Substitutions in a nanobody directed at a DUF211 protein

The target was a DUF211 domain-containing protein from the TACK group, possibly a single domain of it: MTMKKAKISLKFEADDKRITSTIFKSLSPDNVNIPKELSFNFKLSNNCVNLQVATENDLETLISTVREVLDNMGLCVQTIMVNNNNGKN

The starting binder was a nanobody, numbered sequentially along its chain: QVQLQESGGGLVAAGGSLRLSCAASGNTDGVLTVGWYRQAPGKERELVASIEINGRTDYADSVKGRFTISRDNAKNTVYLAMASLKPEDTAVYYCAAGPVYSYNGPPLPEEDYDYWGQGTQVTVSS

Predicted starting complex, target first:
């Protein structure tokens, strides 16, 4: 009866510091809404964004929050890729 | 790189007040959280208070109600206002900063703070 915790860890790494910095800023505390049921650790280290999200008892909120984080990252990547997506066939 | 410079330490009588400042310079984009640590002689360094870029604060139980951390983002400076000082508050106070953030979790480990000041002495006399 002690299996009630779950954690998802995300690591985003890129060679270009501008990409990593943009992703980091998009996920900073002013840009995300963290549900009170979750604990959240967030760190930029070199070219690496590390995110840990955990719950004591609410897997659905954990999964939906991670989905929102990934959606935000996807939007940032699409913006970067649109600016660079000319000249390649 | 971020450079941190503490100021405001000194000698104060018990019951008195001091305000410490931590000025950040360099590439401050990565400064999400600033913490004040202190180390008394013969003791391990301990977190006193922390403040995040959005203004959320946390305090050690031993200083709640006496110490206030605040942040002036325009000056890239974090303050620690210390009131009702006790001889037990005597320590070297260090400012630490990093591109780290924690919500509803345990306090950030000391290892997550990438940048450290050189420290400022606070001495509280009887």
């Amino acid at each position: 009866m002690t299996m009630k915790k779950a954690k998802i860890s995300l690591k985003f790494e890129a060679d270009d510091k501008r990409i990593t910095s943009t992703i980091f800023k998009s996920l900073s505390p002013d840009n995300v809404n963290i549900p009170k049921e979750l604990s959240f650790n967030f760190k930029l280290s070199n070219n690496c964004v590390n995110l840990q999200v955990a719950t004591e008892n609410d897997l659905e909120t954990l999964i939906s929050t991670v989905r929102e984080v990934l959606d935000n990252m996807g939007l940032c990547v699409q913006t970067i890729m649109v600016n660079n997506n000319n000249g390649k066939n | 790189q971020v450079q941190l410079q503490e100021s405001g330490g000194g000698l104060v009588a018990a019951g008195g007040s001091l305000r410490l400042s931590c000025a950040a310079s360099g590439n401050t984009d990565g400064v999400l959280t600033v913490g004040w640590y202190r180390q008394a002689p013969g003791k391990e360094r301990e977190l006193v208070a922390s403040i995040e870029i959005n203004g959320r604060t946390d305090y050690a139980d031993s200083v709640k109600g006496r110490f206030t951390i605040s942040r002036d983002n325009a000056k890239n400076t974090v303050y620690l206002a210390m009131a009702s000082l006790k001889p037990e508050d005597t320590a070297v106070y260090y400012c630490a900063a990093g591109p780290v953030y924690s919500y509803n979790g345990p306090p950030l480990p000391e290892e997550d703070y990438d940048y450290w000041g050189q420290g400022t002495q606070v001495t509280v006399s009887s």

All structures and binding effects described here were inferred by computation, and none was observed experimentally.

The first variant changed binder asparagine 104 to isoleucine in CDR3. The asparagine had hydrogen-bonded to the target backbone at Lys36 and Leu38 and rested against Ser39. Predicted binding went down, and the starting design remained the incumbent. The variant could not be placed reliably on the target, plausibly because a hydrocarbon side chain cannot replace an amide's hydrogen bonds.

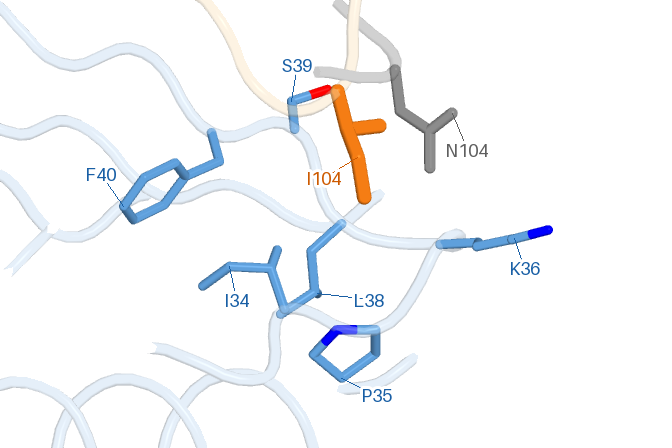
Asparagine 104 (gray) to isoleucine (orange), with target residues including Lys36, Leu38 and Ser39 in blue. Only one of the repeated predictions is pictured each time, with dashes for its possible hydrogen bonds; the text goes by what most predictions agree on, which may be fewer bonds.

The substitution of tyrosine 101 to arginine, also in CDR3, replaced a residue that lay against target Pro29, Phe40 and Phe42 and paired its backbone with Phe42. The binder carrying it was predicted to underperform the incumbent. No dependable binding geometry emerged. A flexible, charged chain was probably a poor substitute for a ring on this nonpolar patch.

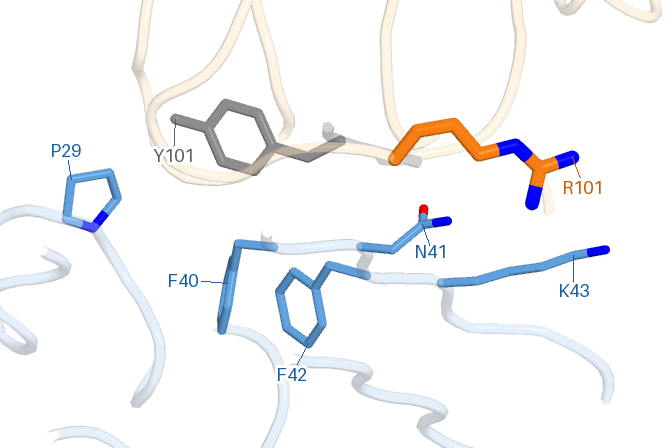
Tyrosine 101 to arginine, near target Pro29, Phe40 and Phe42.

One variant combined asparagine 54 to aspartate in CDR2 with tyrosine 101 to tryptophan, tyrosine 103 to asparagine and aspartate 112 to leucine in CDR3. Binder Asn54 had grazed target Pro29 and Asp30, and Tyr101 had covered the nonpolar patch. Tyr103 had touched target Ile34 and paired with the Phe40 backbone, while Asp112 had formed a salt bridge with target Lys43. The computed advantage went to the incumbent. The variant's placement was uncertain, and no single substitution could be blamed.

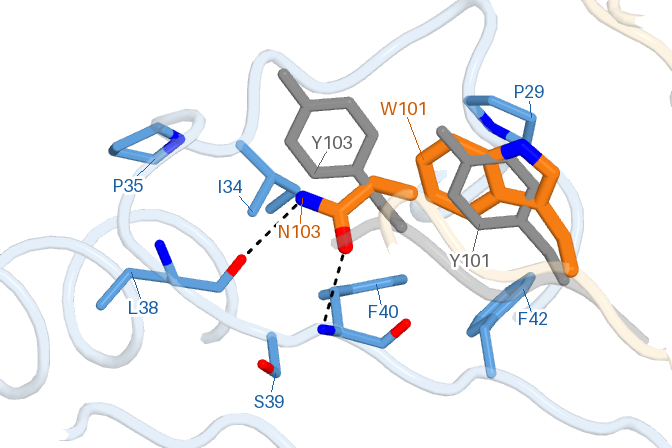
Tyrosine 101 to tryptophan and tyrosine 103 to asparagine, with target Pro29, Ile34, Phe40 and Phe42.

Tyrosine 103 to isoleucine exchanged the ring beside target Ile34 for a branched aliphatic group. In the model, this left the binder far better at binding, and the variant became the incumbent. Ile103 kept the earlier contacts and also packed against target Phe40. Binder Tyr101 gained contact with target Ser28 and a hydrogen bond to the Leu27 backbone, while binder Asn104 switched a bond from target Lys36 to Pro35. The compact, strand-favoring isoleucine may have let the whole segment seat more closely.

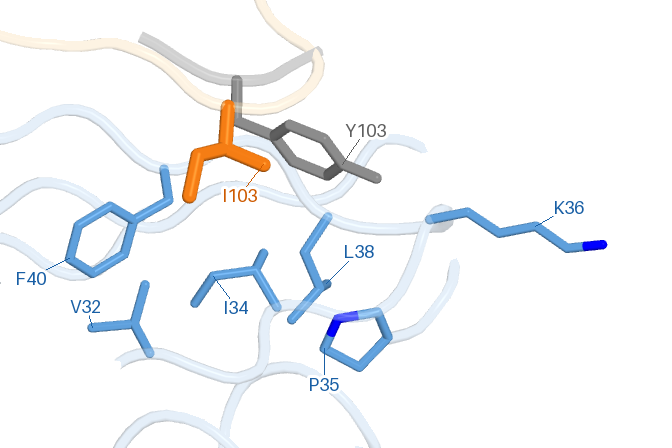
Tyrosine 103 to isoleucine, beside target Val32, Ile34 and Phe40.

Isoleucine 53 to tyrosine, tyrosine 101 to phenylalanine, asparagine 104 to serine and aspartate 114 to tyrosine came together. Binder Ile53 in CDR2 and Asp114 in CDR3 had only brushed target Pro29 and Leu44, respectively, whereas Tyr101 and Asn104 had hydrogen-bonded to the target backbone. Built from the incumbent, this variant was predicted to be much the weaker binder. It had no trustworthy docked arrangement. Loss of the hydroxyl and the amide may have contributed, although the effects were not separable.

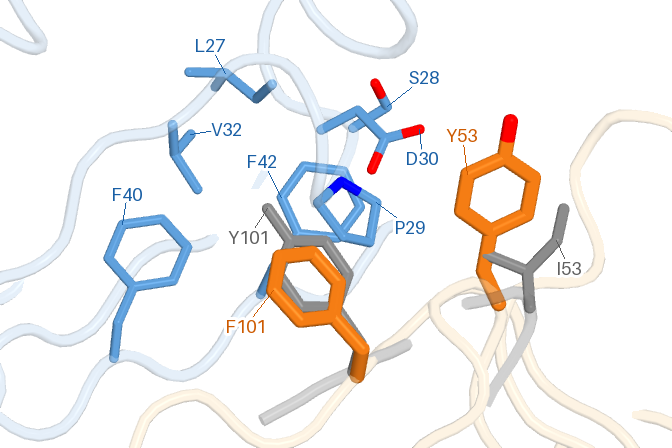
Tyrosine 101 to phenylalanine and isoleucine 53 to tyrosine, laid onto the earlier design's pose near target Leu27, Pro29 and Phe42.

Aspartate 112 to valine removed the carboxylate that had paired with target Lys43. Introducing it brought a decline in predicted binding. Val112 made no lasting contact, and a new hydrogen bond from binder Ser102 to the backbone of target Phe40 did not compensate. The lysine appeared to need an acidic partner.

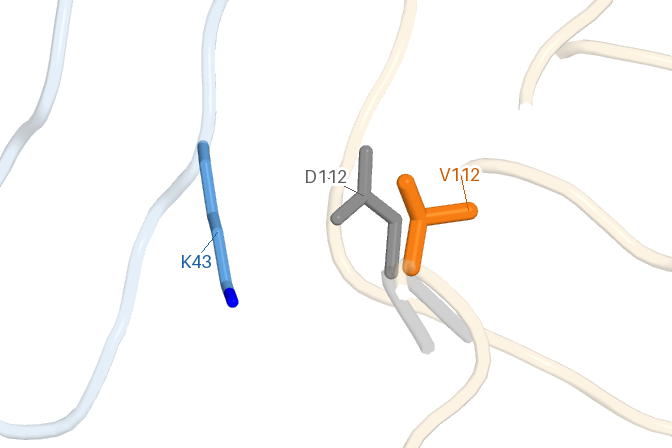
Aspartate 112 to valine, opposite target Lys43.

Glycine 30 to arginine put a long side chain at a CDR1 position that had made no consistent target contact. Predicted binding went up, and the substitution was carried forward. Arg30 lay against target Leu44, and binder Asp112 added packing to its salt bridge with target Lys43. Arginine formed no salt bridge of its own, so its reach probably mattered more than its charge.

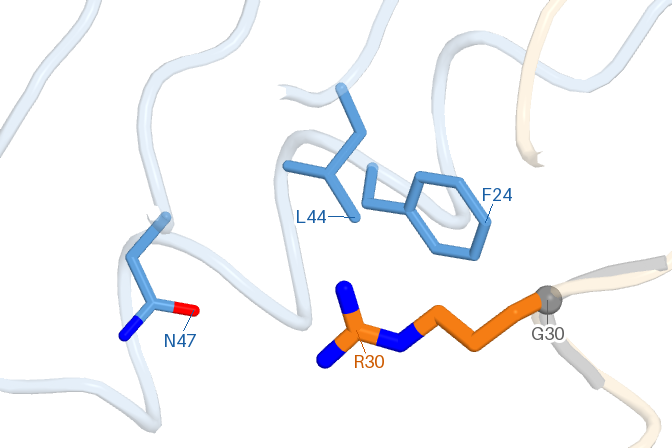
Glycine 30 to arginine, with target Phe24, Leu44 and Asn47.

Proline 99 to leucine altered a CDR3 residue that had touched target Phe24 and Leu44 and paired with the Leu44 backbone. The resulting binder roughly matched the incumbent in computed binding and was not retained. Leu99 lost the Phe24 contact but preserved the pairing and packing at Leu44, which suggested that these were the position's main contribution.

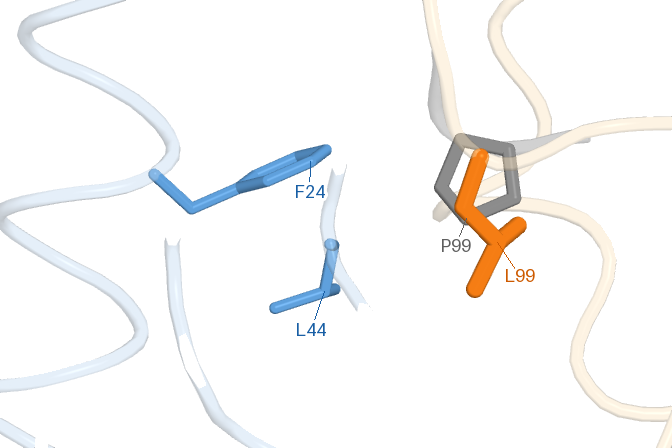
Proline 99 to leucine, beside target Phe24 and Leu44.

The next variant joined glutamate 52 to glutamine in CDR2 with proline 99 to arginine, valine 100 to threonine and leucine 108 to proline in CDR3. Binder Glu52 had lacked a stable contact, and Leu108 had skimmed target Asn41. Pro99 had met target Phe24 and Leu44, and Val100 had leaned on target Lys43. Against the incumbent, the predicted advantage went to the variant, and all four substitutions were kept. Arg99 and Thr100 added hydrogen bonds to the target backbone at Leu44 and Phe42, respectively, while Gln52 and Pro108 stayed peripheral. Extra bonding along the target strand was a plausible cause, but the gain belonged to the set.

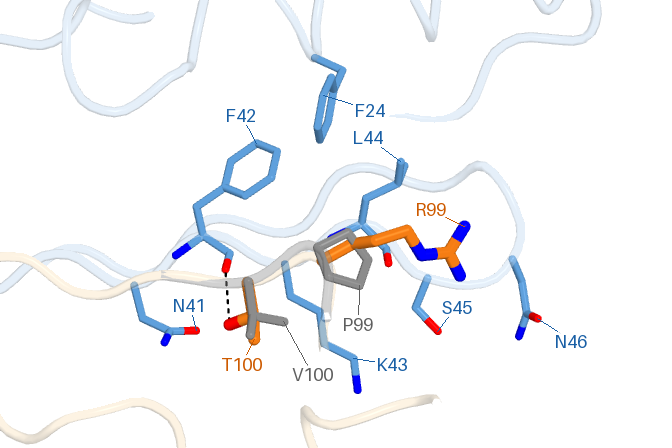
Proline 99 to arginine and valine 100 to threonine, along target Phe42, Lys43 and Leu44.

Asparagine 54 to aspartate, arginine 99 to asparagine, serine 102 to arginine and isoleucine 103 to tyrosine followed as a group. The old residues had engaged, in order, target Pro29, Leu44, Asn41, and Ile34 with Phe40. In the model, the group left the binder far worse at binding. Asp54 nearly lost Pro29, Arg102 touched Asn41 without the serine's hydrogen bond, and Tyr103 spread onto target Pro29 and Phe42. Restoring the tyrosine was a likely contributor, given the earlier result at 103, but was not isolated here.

- - -

Using the records above, list each line that includes "nonpolar".

** Response to the exercise **
The substitution of tyrosine 101 to arginine, also in CDR3, replaced a residue that lay against target Pro29, Phe40 and Phe42 and paired its backbone with Phe42. The binder carrying it was predicted to underperform the incumbent. No dependable binding geometry emerged. A flexible, charged chain was probably a poor substitute for a ring on this nonpolar patch.
One variant combined asparagine 54 to aspartate in CDR2 with tyrosine 101 to tryptophan, tyrosine 103 to asparagine and aspartate 112 to leucine in CDR3. Binder Asn54 had grazed target Pro29 and Asp30, and Tyr101 had covered the nonpolar patch. Tyr103 had touched target Ile34 and paired with the Phe40 backbone, while Asp112 had formed a salt bridge with target Lys43. The computed advantage went to the incumbent. The variant's placement was uncertain, and no single substitution could be blamed.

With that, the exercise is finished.